Neighbours turn a trans woman’s house into a defiant rainbow after vicious transphobes cut her cat in half
For years, a trans woman had been quietly dealing with the abuse a neighbour pelted her with, until the person killed and cut her cat in half.
All for hoisting an Pride flag outside her house.
Angelina Bouros, based in New York, US, discovered her cat Rambo’s body ditched behind her shed. An incident that was the boiling point of unrelenting harassment that stretched back to 2017.
Transphobic neighbour cut woman’s cat in half because she had a Pride flag.
But after sharing the incident on Twitter, Rosendale locals pulled together to support her by transforming her house with the colours of the rainbow to give a strong statement that transphobia will not be tolerated.
“They picked the wrong person to pick on,” Bouros told NowThisNews.
“I had put a rainbow flag on my house and somebody around here didn’t like the fact that the rainbow flag was up.”

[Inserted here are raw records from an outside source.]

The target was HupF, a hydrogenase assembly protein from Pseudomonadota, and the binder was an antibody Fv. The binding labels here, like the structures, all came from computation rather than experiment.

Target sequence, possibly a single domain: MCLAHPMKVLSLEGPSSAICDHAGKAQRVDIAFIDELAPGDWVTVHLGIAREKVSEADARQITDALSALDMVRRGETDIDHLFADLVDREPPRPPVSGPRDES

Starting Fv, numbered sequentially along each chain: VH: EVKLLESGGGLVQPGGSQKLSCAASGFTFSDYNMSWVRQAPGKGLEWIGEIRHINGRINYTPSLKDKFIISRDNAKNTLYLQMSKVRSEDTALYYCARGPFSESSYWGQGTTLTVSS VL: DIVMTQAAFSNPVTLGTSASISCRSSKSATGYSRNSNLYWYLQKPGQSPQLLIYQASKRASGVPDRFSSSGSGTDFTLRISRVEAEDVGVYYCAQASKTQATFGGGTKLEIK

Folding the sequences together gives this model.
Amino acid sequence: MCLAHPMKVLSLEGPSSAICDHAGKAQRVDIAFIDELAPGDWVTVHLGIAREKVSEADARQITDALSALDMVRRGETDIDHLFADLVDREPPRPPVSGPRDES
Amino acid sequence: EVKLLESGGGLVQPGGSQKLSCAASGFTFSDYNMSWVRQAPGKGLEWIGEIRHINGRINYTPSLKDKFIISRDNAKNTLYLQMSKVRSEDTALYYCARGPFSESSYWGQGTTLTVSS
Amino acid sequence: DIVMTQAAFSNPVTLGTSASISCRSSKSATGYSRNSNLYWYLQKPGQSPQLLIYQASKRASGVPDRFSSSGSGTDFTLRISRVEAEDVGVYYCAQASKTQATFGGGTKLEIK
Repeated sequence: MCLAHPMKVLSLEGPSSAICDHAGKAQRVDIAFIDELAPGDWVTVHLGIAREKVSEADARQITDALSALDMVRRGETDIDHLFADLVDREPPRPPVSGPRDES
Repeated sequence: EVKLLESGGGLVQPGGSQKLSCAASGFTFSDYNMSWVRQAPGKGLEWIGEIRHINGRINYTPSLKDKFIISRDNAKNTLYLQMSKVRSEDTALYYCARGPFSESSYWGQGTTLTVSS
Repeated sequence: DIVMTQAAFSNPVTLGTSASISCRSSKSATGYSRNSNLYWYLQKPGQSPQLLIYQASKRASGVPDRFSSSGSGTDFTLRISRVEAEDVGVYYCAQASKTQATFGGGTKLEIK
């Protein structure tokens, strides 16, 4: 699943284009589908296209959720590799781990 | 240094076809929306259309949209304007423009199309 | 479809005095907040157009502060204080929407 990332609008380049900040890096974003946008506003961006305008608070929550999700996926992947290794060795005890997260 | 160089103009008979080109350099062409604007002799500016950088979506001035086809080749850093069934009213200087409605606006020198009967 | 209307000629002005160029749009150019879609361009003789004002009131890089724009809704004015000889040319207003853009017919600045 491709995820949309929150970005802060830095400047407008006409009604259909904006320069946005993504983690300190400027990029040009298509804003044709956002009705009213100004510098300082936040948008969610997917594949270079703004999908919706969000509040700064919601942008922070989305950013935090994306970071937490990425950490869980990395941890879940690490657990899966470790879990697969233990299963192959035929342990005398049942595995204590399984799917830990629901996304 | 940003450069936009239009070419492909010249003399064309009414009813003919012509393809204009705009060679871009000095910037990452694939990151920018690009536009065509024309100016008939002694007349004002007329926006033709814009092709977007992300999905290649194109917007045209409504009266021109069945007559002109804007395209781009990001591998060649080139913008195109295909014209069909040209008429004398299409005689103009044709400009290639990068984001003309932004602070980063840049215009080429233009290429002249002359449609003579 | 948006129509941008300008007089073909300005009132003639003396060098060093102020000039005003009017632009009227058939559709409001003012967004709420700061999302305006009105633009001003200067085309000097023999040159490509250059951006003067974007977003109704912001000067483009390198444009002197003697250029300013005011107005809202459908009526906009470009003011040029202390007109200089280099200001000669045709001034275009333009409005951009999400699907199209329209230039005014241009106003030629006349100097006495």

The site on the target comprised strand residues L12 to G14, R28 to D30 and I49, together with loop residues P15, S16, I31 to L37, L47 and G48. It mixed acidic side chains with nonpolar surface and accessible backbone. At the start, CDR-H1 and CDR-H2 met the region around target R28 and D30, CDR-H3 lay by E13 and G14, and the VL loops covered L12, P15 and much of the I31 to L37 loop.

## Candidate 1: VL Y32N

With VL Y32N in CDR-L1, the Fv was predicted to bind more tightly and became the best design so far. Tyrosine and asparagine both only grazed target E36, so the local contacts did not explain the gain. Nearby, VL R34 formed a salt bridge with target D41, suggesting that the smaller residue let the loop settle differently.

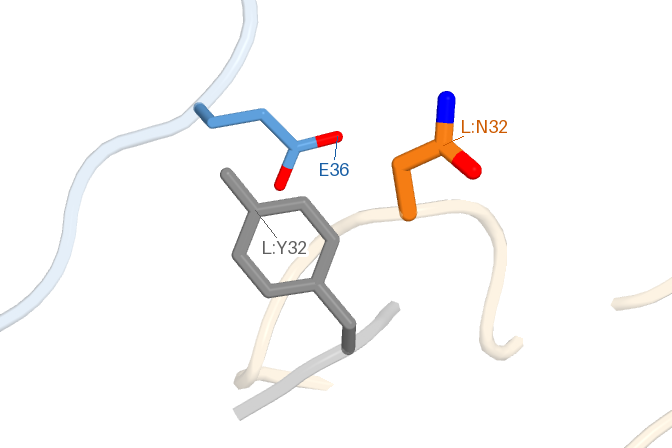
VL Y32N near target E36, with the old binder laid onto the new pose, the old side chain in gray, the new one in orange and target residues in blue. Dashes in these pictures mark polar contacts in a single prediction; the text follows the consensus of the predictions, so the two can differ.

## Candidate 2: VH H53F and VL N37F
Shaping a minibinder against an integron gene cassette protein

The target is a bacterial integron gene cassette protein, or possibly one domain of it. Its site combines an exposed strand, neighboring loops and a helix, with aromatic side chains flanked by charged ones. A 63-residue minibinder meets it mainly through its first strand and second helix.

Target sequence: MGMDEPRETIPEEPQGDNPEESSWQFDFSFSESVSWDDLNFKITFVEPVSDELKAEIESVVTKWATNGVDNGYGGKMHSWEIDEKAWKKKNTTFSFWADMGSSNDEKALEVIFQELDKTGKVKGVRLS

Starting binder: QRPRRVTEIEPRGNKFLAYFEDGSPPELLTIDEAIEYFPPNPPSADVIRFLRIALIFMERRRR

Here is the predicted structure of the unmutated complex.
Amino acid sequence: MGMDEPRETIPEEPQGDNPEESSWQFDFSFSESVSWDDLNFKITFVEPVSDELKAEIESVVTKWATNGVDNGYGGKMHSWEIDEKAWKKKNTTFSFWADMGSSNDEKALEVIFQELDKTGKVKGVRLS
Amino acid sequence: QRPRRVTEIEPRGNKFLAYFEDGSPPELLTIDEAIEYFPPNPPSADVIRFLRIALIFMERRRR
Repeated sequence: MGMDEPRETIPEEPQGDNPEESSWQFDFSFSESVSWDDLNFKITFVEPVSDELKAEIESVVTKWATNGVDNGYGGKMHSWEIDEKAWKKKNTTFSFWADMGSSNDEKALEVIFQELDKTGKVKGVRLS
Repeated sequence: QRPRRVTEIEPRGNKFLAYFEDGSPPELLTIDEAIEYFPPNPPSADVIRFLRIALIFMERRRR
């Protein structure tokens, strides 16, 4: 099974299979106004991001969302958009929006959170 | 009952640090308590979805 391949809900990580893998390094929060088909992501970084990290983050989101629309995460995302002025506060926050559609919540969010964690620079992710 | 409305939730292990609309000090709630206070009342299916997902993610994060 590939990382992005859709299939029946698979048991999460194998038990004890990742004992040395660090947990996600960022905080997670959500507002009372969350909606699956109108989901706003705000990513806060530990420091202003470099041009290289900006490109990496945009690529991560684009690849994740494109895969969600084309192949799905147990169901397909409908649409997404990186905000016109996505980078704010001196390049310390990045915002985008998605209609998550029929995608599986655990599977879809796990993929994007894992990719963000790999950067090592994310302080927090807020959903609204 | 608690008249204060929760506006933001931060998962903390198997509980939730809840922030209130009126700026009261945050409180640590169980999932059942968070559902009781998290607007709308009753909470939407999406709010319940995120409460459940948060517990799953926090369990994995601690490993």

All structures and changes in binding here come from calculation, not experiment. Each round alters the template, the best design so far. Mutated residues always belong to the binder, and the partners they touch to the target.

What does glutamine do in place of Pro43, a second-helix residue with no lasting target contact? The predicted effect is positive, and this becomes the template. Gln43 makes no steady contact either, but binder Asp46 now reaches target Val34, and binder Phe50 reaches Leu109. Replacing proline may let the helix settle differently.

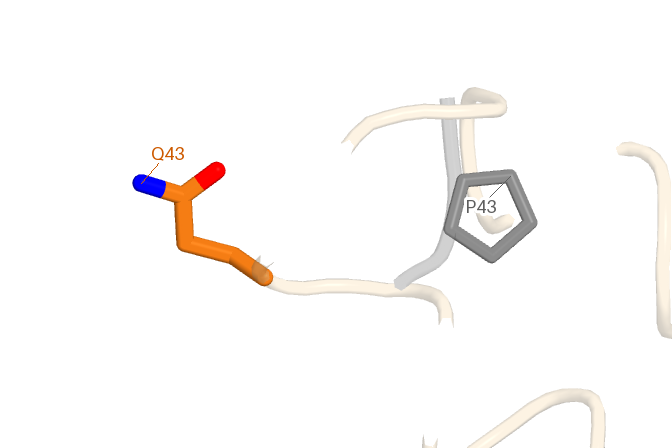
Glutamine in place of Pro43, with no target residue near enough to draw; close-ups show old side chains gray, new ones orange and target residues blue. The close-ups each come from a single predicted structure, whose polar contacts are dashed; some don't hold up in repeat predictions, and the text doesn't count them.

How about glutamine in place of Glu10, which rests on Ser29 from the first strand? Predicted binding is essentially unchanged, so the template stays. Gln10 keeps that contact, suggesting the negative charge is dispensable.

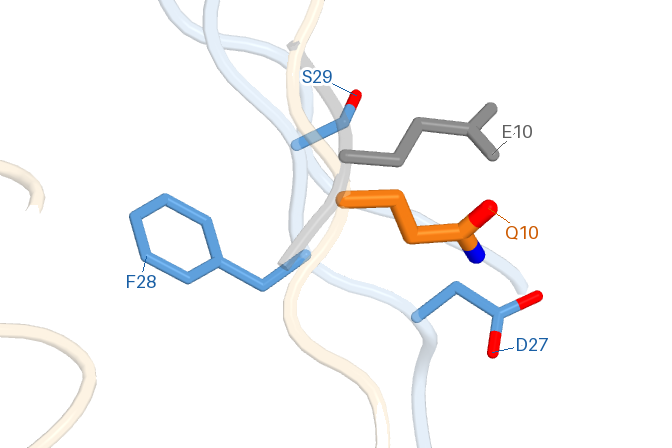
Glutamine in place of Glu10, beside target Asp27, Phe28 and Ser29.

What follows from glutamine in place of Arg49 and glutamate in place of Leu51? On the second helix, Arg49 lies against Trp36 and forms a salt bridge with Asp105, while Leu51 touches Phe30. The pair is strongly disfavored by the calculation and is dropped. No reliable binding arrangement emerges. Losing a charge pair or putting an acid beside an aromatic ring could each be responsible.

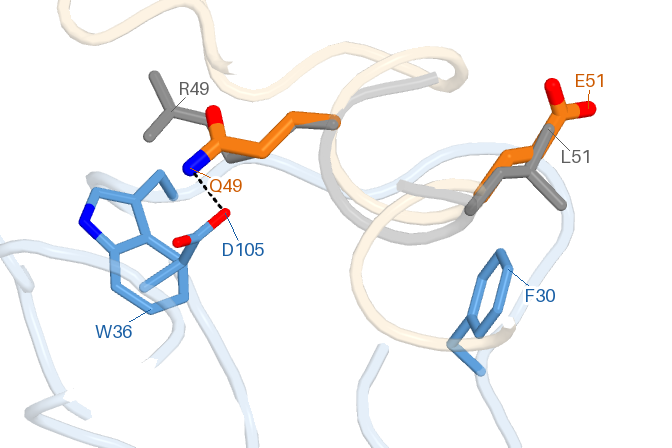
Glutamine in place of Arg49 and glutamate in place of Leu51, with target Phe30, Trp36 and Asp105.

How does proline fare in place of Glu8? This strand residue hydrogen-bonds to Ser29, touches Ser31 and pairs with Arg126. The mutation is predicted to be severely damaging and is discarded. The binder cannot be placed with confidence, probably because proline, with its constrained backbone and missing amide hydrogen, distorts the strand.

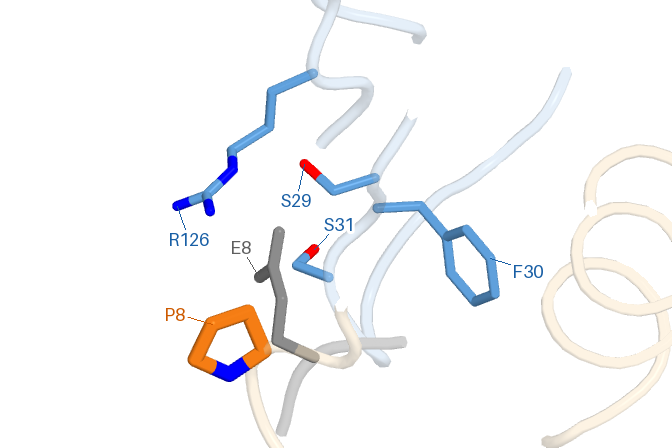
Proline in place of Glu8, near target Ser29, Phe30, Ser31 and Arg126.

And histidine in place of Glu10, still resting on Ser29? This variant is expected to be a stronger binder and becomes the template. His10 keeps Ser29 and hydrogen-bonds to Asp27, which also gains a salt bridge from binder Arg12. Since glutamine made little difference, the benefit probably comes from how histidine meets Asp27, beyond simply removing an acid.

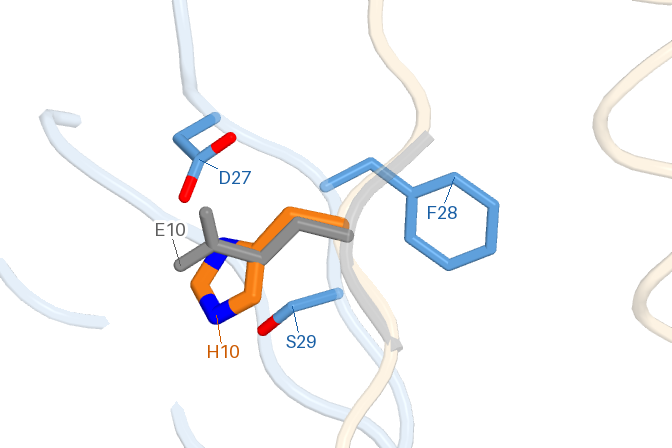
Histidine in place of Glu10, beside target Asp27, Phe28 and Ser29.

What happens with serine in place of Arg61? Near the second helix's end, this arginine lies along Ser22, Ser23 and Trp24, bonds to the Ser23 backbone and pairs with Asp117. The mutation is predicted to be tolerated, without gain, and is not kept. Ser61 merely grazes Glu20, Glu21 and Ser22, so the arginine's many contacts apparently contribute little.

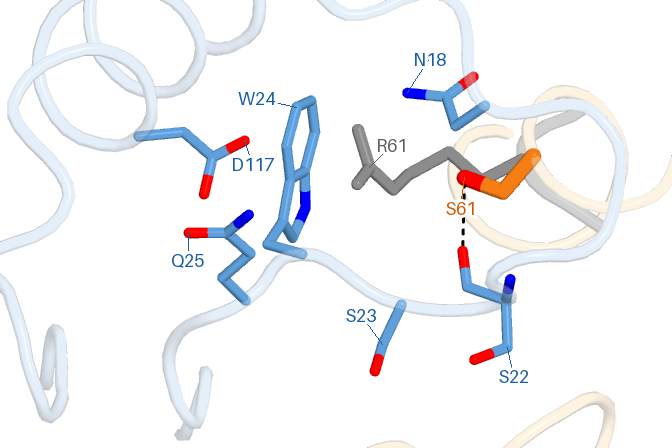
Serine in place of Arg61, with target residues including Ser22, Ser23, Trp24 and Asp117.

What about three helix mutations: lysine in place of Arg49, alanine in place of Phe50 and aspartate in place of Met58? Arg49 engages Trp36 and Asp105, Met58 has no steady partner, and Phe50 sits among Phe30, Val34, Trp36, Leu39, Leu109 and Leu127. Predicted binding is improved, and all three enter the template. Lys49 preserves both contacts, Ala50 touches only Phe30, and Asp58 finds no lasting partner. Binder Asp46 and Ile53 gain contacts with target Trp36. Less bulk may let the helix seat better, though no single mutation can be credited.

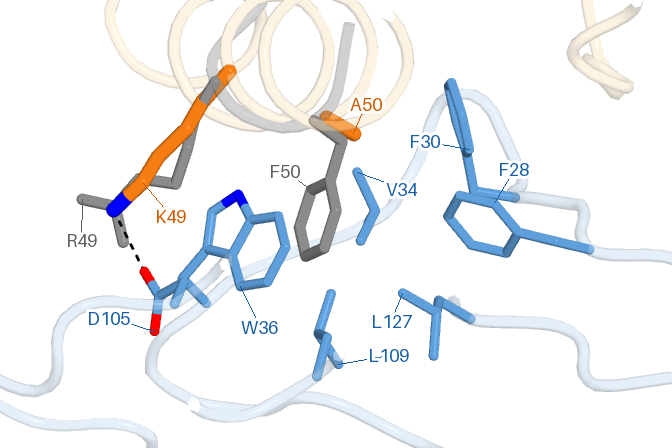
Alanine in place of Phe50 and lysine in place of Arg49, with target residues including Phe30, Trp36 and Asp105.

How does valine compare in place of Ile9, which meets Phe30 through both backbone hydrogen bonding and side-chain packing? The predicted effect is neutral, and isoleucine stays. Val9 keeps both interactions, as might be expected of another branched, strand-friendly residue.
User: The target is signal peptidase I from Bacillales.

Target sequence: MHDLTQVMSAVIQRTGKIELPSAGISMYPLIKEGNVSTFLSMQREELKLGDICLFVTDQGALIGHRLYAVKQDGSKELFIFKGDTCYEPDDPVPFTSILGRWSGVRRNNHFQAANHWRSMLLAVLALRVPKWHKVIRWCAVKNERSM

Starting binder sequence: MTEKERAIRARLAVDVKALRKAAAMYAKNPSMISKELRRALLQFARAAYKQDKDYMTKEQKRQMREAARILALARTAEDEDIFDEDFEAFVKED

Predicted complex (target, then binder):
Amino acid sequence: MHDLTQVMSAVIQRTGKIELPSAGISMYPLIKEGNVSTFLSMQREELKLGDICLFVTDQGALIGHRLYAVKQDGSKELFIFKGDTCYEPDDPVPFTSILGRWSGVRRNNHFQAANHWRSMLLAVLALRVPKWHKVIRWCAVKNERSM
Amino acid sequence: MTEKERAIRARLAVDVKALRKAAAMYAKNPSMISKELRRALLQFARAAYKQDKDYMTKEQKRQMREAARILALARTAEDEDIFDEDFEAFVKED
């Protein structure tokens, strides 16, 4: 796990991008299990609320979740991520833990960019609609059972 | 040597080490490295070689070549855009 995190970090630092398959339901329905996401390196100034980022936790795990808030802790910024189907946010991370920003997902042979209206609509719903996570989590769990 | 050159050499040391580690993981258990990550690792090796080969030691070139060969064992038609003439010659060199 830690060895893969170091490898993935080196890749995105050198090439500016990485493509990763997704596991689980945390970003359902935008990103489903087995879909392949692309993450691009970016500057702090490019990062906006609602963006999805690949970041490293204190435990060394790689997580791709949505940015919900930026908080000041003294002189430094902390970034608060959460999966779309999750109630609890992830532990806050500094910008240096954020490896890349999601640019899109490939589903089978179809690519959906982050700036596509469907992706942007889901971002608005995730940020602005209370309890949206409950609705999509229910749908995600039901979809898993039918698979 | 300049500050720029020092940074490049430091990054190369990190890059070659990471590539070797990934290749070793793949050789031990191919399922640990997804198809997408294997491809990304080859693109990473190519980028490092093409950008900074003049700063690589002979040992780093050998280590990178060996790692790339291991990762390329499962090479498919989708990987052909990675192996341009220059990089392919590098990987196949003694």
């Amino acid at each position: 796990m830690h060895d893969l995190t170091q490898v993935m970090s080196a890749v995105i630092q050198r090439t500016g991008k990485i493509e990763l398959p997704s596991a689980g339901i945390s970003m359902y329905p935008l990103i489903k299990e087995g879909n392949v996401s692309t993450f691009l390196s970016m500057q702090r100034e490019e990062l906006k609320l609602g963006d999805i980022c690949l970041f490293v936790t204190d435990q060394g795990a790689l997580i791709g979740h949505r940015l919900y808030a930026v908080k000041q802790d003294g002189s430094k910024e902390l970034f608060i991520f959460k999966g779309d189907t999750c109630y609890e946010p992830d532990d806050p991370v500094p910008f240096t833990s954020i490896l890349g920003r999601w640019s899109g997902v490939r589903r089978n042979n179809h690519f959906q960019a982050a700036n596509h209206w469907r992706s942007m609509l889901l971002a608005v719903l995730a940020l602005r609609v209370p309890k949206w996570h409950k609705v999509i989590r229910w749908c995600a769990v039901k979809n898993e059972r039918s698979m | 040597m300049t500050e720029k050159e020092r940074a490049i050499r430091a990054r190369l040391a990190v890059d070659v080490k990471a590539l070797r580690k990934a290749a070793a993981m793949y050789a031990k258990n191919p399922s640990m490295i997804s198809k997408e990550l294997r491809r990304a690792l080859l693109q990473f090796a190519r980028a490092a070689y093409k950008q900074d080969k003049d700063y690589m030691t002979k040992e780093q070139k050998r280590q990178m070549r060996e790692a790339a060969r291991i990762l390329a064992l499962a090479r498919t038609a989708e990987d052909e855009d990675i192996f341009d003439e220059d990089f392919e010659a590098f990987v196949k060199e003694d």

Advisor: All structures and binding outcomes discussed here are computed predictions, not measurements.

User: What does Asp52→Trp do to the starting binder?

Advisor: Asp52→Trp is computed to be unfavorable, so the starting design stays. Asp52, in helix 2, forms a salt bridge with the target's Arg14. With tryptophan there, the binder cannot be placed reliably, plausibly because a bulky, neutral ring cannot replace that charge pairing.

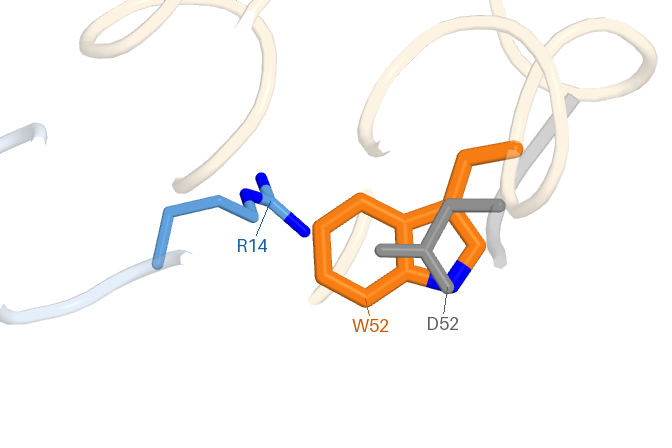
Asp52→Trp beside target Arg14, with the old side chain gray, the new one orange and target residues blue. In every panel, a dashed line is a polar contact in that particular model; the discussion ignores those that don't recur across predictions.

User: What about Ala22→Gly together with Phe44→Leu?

‘They picked the wrong person to pick on’ — Trans woman Angie Bouros became the victim of hate speech and violence after flying a rainbow flag outside her home.
So what did she do?
She and hundreds of community members painted her whole dang house rainbow🌈 pic.twitter.com/PMhGzgFGHS
— NowThis Impact (@nowthisimpact) January 23, 2020
A simple flag fluttering in the breeze ignited the fury from a member of her neighbourhood, sending four hate mail letters weighed with profanity and abuse.
The neighbour never identified themselves, but they made it clear that they killed and chopped her beloved cat in half. Leaving his corpse brazenly cast behind her back-garden.
‘When we stick together, we are stronger.’
“I don’t have any children,” she said, “so my cats are my children.
“And I love them as much as a person could love a pet.”
As much as the incident broke her, it only made Bouros more “determined to stand up even more”.
“The only way for me to push back was to paint my house,” she said.
“And not only for my sake, but to let the community know why I’m doing this, that I had to take a stand against hatred and bigotry.”
She took to Facebook in 2019 to first reveal her DIY plans, showing her bungalow spruced up with splashes of colour: “The party is just starting,” she wrote.
“That is what community is all about: standing together and fighting back against hatred and bigotry.
“Don’t allow other people to dictate who you are and can and cannot be.
“When we stick together, we are stronger.”